### Aim of the exercise:
Filter the records down to the lines that hold the word "Trial", and copy each of those lines.

Items from a data source
_ _ _ _ _ _ _
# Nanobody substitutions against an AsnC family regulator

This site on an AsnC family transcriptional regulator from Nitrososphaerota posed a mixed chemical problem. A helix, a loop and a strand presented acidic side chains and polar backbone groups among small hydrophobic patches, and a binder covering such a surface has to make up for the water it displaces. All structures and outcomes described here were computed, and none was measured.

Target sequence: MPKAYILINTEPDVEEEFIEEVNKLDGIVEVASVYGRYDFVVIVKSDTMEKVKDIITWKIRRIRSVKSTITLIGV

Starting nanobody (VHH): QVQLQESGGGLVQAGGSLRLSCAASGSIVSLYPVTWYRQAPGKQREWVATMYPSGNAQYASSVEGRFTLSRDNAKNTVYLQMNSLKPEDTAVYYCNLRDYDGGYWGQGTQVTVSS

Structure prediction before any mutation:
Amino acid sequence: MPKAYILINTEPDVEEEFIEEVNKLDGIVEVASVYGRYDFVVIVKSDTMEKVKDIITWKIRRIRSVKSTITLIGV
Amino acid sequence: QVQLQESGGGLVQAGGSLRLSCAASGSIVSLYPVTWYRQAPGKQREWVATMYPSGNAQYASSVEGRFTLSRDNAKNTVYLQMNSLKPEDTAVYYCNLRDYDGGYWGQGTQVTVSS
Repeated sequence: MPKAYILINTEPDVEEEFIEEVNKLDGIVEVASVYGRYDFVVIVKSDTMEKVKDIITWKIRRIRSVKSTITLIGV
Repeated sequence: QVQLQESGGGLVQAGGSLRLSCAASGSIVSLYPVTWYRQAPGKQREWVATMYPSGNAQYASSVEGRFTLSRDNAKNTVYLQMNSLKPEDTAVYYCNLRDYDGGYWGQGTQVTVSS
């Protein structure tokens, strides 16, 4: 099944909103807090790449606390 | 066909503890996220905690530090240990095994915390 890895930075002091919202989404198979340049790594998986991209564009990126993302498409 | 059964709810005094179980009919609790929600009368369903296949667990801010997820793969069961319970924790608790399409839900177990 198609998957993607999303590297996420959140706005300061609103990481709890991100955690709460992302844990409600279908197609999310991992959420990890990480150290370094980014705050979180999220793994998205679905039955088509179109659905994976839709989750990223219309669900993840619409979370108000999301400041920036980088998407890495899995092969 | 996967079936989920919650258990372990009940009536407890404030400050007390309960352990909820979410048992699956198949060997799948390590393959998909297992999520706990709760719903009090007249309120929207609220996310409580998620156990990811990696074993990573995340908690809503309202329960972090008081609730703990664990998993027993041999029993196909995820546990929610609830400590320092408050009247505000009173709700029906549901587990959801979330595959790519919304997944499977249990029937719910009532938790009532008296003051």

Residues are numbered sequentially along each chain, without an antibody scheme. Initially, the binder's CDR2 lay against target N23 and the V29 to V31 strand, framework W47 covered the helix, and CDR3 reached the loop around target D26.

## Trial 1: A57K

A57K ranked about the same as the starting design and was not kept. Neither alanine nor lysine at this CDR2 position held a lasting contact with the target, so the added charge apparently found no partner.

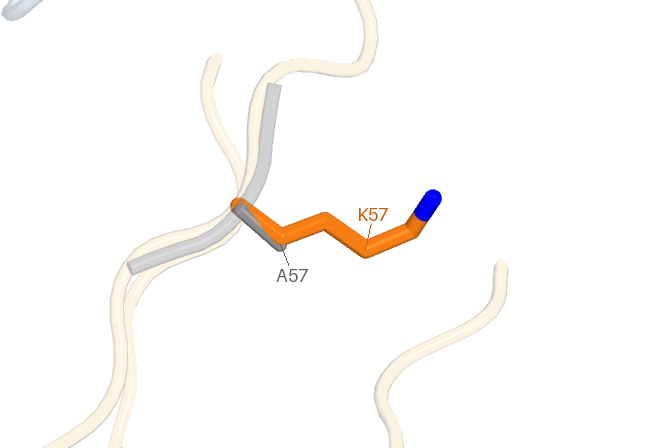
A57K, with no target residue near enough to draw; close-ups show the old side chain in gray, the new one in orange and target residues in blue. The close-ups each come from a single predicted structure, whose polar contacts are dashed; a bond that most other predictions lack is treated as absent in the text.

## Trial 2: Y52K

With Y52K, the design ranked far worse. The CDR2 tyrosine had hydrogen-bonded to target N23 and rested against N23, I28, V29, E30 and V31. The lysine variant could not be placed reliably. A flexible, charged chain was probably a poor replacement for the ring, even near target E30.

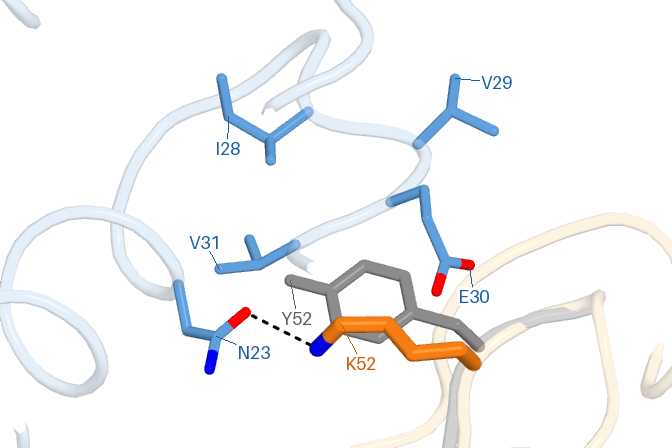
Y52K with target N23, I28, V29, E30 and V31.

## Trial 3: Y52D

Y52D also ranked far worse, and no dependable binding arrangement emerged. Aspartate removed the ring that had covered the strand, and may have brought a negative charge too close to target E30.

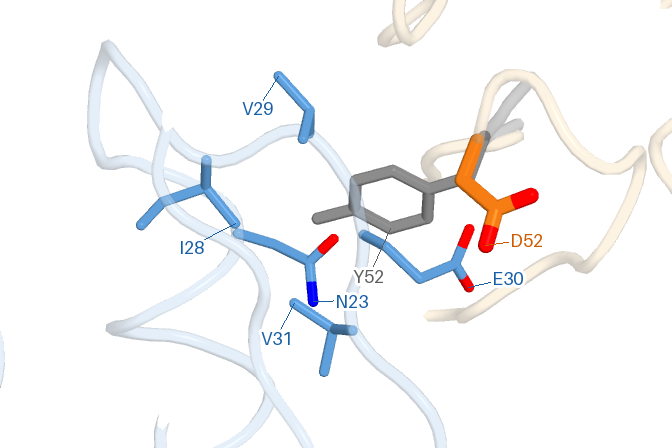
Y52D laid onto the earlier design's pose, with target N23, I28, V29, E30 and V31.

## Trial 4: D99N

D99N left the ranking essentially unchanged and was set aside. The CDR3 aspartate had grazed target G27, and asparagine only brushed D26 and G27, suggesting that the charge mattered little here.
_ _ _ _ _ _ _
### Answer to the exercise:
## Trial 1: A57K
## Trial 2: Y52K
## Trial 3: Y52D
## Trial 4: D99N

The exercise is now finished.